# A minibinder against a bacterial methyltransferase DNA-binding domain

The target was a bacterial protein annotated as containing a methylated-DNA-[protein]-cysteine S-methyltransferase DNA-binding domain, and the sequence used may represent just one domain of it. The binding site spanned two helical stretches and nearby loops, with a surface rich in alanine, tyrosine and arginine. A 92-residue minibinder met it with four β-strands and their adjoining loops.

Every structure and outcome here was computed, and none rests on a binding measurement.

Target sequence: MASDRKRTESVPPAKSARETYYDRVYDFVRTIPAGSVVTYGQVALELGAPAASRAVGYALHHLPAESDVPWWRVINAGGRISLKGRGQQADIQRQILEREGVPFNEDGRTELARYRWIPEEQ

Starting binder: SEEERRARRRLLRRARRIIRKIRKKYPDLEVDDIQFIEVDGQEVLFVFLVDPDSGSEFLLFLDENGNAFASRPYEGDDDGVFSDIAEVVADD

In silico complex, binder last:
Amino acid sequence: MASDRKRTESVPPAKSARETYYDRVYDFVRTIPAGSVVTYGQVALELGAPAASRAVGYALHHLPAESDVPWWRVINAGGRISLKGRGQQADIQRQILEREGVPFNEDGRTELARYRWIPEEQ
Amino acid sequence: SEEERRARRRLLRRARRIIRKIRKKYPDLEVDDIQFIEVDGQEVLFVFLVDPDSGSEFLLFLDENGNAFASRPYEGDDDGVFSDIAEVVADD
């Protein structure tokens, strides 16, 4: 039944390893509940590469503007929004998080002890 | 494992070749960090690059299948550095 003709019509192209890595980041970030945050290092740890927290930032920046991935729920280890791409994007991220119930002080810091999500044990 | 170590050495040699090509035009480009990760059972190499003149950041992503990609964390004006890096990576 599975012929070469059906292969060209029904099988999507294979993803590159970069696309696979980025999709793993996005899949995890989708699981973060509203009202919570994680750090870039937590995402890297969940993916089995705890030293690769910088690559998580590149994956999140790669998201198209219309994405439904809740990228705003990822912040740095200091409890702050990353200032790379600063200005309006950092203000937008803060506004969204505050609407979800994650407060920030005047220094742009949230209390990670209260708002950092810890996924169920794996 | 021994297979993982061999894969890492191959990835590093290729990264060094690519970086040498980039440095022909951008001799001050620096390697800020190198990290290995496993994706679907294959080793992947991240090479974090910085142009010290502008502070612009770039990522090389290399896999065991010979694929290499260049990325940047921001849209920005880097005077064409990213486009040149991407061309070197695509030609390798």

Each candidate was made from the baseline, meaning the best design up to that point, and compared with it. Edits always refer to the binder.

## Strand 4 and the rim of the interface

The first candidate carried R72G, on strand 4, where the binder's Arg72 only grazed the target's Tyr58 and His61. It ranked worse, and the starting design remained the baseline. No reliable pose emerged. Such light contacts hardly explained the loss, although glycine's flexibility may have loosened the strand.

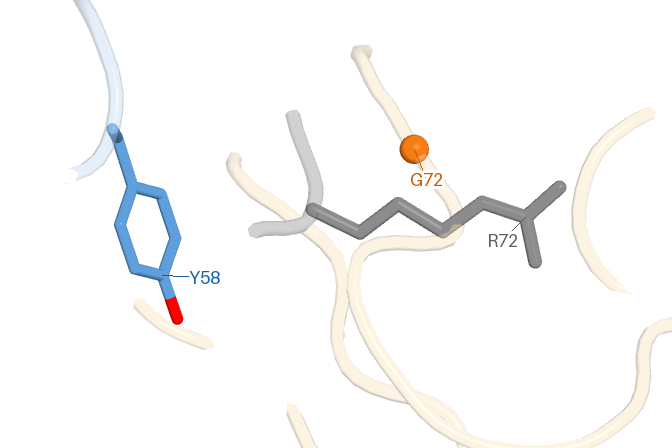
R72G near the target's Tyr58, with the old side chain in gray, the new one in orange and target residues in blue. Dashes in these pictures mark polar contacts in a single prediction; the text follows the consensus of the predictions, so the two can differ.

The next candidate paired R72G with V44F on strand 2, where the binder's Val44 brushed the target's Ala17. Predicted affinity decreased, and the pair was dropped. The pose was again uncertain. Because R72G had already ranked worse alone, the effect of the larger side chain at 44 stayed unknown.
==
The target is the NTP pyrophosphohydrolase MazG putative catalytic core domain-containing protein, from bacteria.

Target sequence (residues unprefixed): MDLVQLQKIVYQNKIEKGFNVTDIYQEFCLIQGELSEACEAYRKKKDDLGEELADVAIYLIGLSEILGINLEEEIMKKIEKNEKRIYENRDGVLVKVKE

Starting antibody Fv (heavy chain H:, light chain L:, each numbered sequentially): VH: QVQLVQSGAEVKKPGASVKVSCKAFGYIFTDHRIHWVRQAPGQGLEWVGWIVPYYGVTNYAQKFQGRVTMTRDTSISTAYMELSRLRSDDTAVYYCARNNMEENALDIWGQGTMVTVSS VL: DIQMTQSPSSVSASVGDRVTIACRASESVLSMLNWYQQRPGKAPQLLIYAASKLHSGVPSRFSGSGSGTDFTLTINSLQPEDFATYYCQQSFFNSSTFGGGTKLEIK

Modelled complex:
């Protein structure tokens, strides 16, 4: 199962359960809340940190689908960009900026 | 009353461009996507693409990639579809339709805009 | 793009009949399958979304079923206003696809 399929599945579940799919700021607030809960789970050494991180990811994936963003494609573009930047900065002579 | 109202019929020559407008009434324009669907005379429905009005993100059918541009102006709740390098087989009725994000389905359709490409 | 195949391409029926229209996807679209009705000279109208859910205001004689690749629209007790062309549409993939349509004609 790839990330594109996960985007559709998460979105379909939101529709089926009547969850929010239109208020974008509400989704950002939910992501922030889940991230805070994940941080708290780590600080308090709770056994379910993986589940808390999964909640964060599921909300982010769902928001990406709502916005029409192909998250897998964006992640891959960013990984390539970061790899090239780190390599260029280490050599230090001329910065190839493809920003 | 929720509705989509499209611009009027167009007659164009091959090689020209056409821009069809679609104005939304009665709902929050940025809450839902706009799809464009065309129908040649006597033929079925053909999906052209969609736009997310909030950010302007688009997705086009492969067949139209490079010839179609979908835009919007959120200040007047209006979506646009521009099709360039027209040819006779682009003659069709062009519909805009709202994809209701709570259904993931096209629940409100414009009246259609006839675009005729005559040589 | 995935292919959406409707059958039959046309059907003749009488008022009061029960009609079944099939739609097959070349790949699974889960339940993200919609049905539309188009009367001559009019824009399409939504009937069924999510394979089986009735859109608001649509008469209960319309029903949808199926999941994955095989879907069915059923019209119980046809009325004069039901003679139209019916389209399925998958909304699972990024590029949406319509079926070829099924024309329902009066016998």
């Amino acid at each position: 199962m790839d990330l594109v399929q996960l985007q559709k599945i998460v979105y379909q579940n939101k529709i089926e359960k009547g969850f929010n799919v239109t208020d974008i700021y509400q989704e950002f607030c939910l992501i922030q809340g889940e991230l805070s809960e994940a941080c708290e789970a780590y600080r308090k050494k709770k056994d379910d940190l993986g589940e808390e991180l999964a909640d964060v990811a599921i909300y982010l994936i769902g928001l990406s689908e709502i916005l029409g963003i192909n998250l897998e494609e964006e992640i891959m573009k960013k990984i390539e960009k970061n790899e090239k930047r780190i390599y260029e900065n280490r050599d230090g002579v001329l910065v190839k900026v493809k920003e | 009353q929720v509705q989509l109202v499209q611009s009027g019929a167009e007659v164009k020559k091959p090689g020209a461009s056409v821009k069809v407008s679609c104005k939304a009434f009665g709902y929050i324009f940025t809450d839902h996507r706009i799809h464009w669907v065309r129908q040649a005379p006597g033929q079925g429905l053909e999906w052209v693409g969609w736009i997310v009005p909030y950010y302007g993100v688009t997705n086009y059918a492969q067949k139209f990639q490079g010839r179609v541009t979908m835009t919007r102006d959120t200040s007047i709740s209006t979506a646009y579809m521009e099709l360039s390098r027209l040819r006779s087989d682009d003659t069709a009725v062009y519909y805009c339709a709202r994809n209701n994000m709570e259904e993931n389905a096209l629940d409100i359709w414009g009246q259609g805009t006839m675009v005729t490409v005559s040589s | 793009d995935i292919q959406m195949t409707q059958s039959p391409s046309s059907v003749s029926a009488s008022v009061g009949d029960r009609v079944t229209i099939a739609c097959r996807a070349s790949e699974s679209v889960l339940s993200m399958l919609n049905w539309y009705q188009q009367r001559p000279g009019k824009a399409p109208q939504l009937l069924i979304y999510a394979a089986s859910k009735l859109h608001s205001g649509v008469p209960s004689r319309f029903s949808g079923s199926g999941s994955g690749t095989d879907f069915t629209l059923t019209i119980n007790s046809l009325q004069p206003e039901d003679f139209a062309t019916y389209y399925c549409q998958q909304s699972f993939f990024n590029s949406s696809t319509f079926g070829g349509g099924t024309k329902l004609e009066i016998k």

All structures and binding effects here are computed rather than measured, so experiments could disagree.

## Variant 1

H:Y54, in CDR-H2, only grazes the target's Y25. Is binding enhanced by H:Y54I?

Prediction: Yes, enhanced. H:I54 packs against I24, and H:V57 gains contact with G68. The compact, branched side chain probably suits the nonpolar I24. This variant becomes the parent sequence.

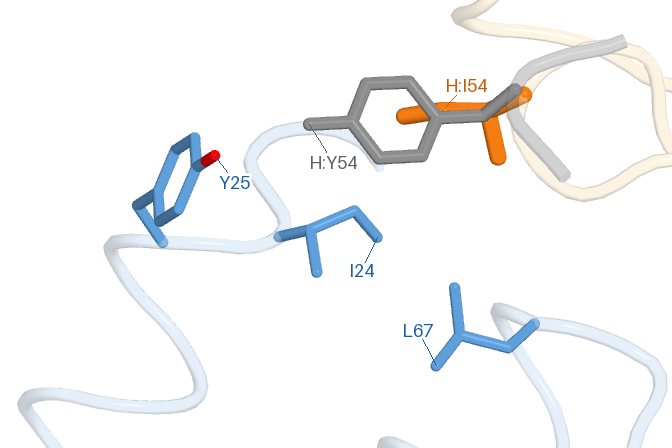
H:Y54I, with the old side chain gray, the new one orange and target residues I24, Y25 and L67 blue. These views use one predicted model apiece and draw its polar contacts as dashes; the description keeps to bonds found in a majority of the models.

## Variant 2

About this task: Filter these records, keeping every line where the word "binding" occurs.

Expected answer:
# A minibinder against a bacterial methyltransferase DNA-binding domain
The target was a bacterial protein annotated as containing a methylated-DNA-[protein]-cysteine S-methyltransferase DNA-binding domain, and the sequence used may represent just one domain of it. The binding site spanned two helical stretches and nearby loops, with a surface rich in alanine, tyrosine and arginine. A 92-residue minibinder met it with four β-strands and their adjoining loops.
Every structure and outcome here was computed, and none rests on a binding measurement.
All structures and binding effects here are computed rather than measured, so experiments could disagree.
H:Y54, in CDR-H2, only grazes the target's Y25. Is binding enhanced by H:Y54I?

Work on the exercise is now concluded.